The Rise of Fixed Term Contracts in SAP

Posted on March 2017 By Speller International
Fixed Terms Sap Contracts (1)

​We’ve noticed something in the SAP industry of late, particularly in SAP Change & Training. In the last three months, more and more clients are talking to us about offering candidates a fixed-term contract, as opposed to a daily-rate contracted role. Something that has also been part of a distinct trend over the last 12-18 months across SAP IT.

Why? Well, it seems that clients are increasingly looking to leverage the flexibility of contractors, while enjoying the cost-minimisation, protections and other benefits that fixed-terms contracts offer them as employers. After speaking to many candidates who have raised this subject with us, we thought it timely to give an overview as to the rationale behind why a growing number of organisations are taking this path.

Contracts for clients – pros and cons

Let’s take a closer look at the pros and cons from a client perspective between contracts and fixed term contracts. We’ll begin by looking at the advantages and disadvantages of contracts from the client perspective.
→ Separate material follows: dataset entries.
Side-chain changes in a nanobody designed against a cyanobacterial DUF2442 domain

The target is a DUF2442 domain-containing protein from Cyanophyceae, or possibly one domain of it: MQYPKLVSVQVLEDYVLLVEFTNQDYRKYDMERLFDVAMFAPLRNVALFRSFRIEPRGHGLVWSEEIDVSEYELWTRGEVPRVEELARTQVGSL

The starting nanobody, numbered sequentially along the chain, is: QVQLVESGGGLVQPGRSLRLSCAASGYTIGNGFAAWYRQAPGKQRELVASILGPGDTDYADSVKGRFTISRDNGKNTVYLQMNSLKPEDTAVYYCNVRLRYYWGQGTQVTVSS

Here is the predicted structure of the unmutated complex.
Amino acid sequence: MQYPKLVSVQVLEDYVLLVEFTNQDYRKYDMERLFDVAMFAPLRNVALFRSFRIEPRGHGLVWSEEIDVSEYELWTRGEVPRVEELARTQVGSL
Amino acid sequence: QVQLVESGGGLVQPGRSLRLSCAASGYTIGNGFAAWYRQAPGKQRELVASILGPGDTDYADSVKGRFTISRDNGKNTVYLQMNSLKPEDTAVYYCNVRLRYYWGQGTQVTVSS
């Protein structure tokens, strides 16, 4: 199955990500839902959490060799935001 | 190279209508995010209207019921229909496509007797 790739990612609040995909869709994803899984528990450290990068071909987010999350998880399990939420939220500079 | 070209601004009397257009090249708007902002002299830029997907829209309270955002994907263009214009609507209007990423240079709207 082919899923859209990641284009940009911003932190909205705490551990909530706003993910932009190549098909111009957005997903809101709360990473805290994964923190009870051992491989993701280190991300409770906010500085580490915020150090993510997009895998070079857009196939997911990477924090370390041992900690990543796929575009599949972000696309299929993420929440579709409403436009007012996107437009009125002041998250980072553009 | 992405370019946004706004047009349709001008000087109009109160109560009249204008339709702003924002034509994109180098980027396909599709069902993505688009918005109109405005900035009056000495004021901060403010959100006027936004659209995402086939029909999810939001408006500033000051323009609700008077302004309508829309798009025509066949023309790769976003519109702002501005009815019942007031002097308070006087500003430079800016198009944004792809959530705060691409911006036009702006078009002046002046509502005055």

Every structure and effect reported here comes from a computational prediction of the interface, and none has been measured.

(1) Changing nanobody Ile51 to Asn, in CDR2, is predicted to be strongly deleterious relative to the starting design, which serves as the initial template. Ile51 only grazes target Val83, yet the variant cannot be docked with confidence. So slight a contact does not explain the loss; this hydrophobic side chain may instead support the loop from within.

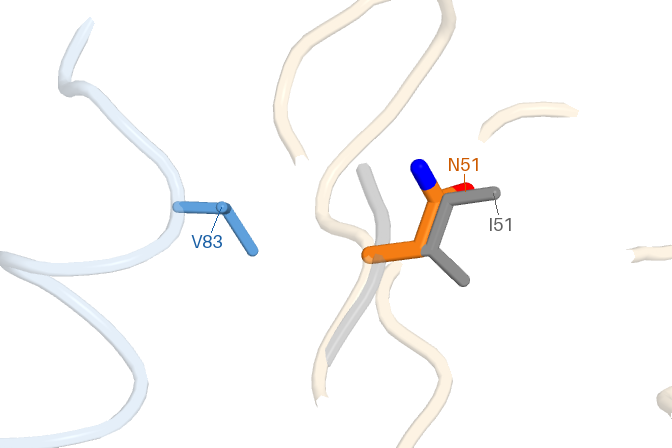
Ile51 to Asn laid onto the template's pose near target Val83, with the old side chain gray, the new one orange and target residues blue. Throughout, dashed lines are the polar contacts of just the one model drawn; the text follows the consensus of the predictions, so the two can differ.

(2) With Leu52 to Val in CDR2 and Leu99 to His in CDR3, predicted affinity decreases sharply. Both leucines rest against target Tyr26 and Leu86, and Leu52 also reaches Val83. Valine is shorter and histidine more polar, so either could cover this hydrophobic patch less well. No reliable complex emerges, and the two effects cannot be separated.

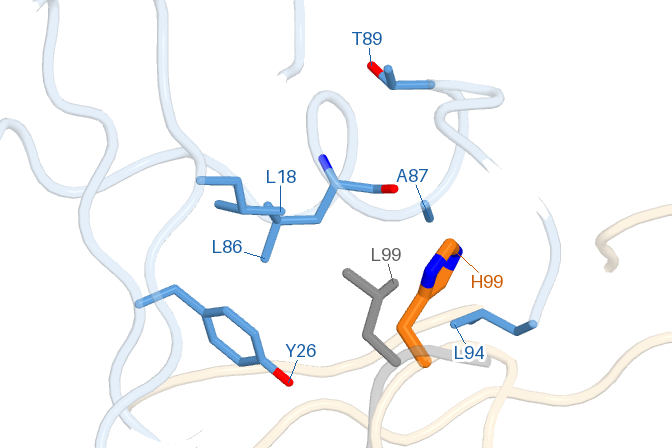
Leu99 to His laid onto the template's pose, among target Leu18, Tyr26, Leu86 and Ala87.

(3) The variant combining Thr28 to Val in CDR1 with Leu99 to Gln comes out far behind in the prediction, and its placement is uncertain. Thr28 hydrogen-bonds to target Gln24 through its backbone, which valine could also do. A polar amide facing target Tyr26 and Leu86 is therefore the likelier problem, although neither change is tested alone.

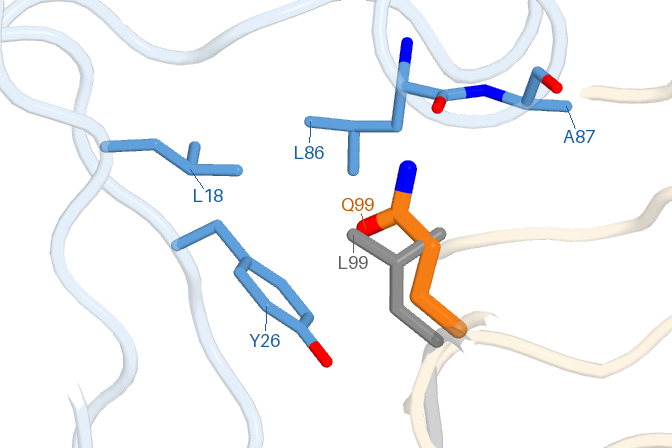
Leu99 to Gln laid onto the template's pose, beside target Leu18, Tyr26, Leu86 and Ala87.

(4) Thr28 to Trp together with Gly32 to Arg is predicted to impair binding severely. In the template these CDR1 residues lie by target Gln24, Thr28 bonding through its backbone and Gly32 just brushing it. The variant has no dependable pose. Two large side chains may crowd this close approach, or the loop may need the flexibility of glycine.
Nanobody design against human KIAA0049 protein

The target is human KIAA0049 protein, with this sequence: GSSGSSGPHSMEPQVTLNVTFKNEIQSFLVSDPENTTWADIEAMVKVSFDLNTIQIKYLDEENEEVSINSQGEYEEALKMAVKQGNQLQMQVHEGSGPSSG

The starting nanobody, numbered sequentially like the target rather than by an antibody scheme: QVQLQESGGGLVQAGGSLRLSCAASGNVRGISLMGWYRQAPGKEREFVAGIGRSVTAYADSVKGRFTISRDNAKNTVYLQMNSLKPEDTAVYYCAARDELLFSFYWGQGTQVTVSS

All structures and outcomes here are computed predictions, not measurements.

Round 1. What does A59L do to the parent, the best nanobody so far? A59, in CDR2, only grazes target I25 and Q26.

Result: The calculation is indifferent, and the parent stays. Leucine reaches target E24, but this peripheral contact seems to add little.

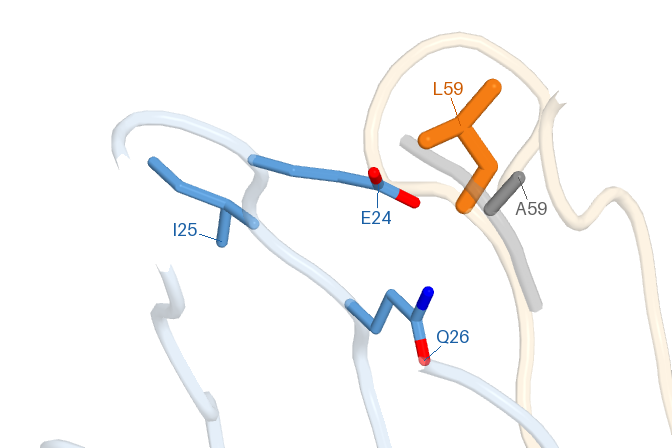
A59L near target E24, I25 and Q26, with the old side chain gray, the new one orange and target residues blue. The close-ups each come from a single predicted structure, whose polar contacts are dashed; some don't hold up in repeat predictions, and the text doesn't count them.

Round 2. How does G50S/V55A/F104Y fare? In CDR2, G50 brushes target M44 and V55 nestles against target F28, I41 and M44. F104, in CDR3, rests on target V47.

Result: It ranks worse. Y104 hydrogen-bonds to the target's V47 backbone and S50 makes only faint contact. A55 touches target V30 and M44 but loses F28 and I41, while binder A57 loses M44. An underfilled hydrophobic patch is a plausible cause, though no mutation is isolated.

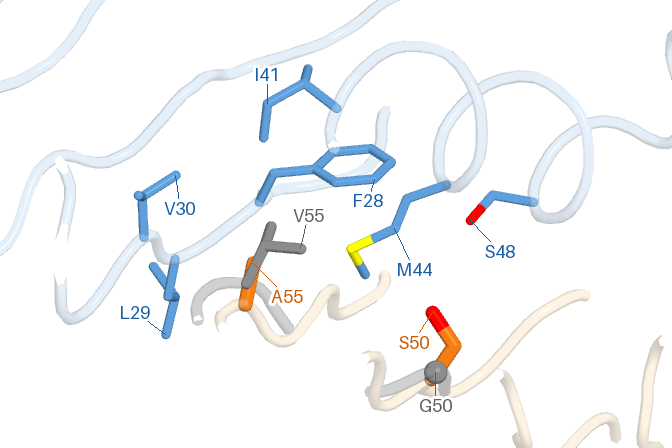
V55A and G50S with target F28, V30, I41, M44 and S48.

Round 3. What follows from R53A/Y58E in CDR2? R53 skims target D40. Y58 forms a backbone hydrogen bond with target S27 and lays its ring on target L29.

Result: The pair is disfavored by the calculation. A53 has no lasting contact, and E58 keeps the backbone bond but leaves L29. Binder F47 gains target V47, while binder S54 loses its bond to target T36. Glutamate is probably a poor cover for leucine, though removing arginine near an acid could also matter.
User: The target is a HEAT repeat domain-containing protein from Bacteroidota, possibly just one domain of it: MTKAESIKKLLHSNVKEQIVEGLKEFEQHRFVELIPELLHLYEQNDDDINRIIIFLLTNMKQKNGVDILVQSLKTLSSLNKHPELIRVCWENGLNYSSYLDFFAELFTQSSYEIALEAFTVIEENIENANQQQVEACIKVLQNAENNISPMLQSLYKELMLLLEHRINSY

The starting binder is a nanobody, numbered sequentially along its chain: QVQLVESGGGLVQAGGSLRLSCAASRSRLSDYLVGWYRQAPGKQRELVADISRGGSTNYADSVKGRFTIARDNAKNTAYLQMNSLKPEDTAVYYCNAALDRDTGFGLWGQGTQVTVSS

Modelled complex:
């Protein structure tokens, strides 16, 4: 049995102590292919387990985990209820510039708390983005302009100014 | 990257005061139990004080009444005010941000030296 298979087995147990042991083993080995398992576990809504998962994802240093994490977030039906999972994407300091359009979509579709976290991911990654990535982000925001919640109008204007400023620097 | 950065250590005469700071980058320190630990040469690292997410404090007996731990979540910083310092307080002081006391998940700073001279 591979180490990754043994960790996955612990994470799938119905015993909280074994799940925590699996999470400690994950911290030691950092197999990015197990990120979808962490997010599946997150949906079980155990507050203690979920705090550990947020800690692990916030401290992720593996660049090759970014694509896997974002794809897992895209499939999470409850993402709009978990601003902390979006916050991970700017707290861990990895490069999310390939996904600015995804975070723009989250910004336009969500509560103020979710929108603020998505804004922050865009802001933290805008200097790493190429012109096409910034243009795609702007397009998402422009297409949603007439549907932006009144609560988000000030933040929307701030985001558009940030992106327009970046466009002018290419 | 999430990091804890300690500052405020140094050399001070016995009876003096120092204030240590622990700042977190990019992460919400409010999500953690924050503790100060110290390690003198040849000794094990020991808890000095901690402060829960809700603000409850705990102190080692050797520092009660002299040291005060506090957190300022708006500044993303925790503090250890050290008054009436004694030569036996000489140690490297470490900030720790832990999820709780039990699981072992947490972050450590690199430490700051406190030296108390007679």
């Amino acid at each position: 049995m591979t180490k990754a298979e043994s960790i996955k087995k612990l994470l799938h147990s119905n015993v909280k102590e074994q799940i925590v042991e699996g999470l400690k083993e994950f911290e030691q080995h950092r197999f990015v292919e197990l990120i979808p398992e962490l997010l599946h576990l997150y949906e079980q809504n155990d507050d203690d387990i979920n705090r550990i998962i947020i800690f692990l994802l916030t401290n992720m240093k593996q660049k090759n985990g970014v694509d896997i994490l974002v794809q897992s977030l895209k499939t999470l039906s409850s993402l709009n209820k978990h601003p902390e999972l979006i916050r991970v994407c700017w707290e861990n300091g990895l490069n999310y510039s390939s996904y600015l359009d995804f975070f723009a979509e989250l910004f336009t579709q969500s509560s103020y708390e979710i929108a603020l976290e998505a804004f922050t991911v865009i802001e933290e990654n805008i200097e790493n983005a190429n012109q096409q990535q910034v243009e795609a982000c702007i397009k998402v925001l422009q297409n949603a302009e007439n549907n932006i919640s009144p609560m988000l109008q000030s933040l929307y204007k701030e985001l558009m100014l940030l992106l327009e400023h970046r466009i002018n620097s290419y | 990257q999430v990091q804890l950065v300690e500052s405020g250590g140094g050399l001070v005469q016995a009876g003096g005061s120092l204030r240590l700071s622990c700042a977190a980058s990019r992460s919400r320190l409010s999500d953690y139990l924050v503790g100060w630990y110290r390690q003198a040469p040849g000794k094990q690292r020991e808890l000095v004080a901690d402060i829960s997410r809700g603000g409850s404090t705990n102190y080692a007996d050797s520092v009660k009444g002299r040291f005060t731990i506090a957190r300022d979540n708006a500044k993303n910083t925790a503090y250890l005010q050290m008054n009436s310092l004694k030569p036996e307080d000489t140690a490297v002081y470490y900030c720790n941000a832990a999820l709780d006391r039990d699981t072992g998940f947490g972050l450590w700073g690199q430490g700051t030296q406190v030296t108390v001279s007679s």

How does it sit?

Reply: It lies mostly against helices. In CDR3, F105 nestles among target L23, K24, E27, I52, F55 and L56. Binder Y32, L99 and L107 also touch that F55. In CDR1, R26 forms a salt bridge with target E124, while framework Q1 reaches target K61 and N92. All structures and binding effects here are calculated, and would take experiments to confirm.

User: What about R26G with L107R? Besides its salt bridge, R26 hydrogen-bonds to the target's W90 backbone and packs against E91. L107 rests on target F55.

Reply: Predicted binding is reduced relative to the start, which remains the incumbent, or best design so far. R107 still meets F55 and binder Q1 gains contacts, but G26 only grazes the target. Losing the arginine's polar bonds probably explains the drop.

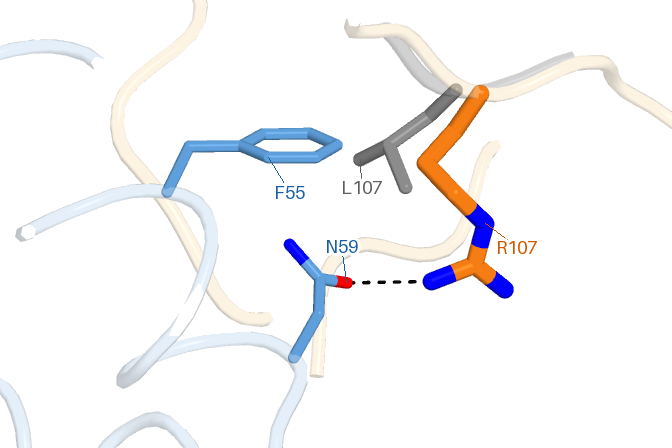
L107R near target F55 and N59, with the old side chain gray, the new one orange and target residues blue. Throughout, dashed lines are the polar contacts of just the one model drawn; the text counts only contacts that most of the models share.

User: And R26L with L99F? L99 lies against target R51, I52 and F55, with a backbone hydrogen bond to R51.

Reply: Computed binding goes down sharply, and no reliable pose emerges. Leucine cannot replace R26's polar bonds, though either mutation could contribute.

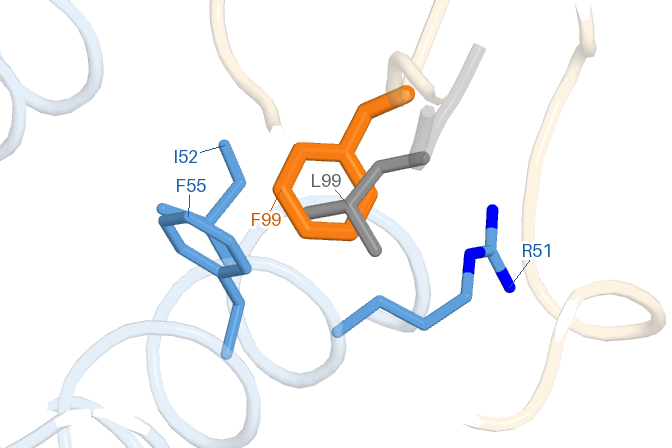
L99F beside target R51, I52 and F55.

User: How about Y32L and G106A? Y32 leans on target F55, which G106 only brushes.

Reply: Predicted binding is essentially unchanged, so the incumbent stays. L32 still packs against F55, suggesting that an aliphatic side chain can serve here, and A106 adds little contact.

For one thing, there’s less commitment required with your standard contract. It’s easier to let a contractor go should their services no longer be required, with a much shorter notice period (generally 1-2 weeks). There’s less administration too, as all payroll, WC and admin costs are typically covered a recruitment agency such as Speller International, or a third-party.

Onboarding tends to be quicker, too. This is one reason why many clients prefer candidates they’re bringing in to be highly skilled and/or experienced. The more any contractor already knows, the less time is needed to bring them up to speed and the greater the value that can be extracted from them. There’s utility in such contracts too, as such candidates can be brought in to cover known busy periods or projects that are clearly short-term.

And finally, there is zero requirement to pay any sort of entitlements. Clients are not required for instance to pay contractors any of the benefits permanent employees have factored into their award, meaning savings are made on holiday pay, sick leave pay, union protection and so forth.

The downside of such contracts for clients though are fairly well defined. Highly-skilled contractors are in considerable demand, and are able to charge a high daily rate. They can also be a potential ‘flight-risk’, particularly as the end of their contract draws near and they begin to start actively seeking out other projects.

The ups and down of fixed term contracts for clients

Meanwhile, fixed term contracts offer a slightly different calculus for the clients to consider. Among the positives, companies are able to pay a predominately lower rate for the same resource – in this instance, the contractor’s time and labour.

There’s also the likelihood that, due to the nature of fixed term, the contractor’s presence during the length of the contract would not affect the organisation’s headcount. Finally, it is considerably more straightforward to remove a resource – i.e., a contractor – when you are not required to consider redundancy, or any form of review or performance management.

Essentially, the only downside that presents for clients when it comes to fixed-term contracts is that the contractors may not feel as valued in the role. This in turn could result in a limited sense of dedication, introducing the risk that they could leave the fixed-term contract toward the end of the commitment, or even before. The consequence may even prove more expensive than daily rate contracts, as the client may be potentially forced into backfilling the role, resulting in the time-consuming process of bringing the next employee up to speed mid-stream.

For clients, less is more

This rise in fixed-term contracts is also part of a distinct trend over the last 12-18 months across SAP IT, and as suggested above it seems largely driven by cost. After all, hiring someone under a fixed term contract and paying them salary is certainly less expensive than hiring the candidate at a daily rate.

Clients also avoid having to commit to someone permanently with a fixed-term contract, since there is still a clearly defined end to the engagement as with any other contractor arrangement. One further benefit from the client perspective is that they can exert more control over their future movements, with them more flexibility to scale their workforce and budget around workload demand.

It’s not just candidates that all this impacts, but recruiters also.

This enables clients to liaise less frequently with recruiters, and negate having to pay the full recruitment fee applied at 12 months and more of sustained candidate employment. For instance, the majority of clients will pay a pro-rata fee, meaning if the offer is a 6-month contract, they’re only required to pay half the recruitment fee. The fee percentages are more often than not less for fixed term contracts too, whereas contractor rates work out higher. Significantly, it also means they effectively get a full candidate search done at less cost.

The wider consequences of this shift and what it all means are outside the scope of this article, but given the increasing number of questions we get from our candidates on this matter, we thought it was important we attempt to shed a little more light on the matter.

One thing is for certain however. Fixed-term contracts, it seems, are here to stay.

What is the current trend with your company hiring preferences? Are you finding a move towards fixed-term contracts or does your company prefer the standard daily-rated contract roles?